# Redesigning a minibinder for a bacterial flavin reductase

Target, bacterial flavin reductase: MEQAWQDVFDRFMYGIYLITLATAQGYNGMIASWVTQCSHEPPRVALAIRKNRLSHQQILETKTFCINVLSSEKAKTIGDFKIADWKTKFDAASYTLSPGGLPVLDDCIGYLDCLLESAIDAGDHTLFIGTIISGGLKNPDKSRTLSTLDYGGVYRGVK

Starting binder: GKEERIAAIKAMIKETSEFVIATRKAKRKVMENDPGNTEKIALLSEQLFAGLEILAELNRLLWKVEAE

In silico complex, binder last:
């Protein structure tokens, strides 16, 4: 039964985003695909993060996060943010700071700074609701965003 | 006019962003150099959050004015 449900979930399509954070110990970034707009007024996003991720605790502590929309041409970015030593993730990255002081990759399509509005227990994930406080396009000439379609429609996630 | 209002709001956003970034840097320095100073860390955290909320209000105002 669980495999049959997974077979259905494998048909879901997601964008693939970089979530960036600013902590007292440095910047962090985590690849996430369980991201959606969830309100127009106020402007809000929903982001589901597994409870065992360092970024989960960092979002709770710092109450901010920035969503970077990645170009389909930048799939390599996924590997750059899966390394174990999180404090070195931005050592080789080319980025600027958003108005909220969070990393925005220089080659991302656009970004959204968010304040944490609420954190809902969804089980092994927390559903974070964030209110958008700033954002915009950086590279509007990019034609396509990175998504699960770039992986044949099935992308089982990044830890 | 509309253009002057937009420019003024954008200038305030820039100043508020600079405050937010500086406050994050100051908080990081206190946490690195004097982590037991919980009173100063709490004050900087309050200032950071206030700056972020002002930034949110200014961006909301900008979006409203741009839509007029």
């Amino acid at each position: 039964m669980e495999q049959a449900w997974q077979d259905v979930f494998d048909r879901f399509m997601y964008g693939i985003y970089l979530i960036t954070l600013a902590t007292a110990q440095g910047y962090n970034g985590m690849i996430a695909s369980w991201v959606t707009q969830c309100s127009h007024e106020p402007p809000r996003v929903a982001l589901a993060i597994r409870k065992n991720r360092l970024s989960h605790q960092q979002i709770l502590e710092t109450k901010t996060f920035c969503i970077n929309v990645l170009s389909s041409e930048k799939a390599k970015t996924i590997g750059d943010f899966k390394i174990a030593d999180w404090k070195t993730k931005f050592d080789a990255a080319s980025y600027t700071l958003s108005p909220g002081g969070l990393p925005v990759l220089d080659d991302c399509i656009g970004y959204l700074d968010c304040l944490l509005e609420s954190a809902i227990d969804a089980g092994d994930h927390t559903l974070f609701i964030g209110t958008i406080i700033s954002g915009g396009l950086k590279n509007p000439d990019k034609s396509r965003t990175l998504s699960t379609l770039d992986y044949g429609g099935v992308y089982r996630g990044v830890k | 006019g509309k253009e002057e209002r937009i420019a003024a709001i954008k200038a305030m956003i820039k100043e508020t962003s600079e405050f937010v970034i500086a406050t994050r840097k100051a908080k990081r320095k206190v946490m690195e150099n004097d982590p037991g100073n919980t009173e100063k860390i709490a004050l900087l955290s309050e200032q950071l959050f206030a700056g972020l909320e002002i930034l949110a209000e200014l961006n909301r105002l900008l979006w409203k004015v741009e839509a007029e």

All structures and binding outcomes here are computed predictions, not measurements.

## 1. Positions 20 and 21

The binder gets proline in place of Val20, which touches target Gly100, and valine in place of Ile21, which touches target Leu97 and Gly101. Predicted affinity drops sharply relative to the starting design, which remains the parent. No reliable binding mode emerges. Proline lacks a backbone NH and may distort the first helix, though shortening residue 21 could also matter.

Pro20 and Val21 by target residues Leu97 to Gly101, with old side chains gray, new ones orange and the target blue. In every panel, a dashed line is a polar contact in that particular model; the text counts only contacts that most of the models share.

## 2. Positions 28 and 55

----------

What needs to be done: Output all lines from the beginning of the data up to the line holding "In silico complex, binder", that line included, exactly as written.

Response to the task:
# Redesigning a minibinder for a bacterial flavin reductase

Target, bacterial flavin reductase: MEQAWQDVFDRFMYGIYLITLATAQGYNGMIASWVTQCSHEPPRVALAIRKNRLSHQQILETKTFCINVLSSEKAKTIGDFKIADWKTKFDAASYTLSPGGLPVLDDCIGYLDCLLESAIDAGDHTLFIGTIISGGLKNPDKSRTLSTLDYGGVYRGVK

Starting binder: GKEERIAAIKAMIKETSEFVIATRKAKRKVMENDPGNTEKIALLSEQLFAGLEILAELNRLLWKVEAE

In silico complex, binder last:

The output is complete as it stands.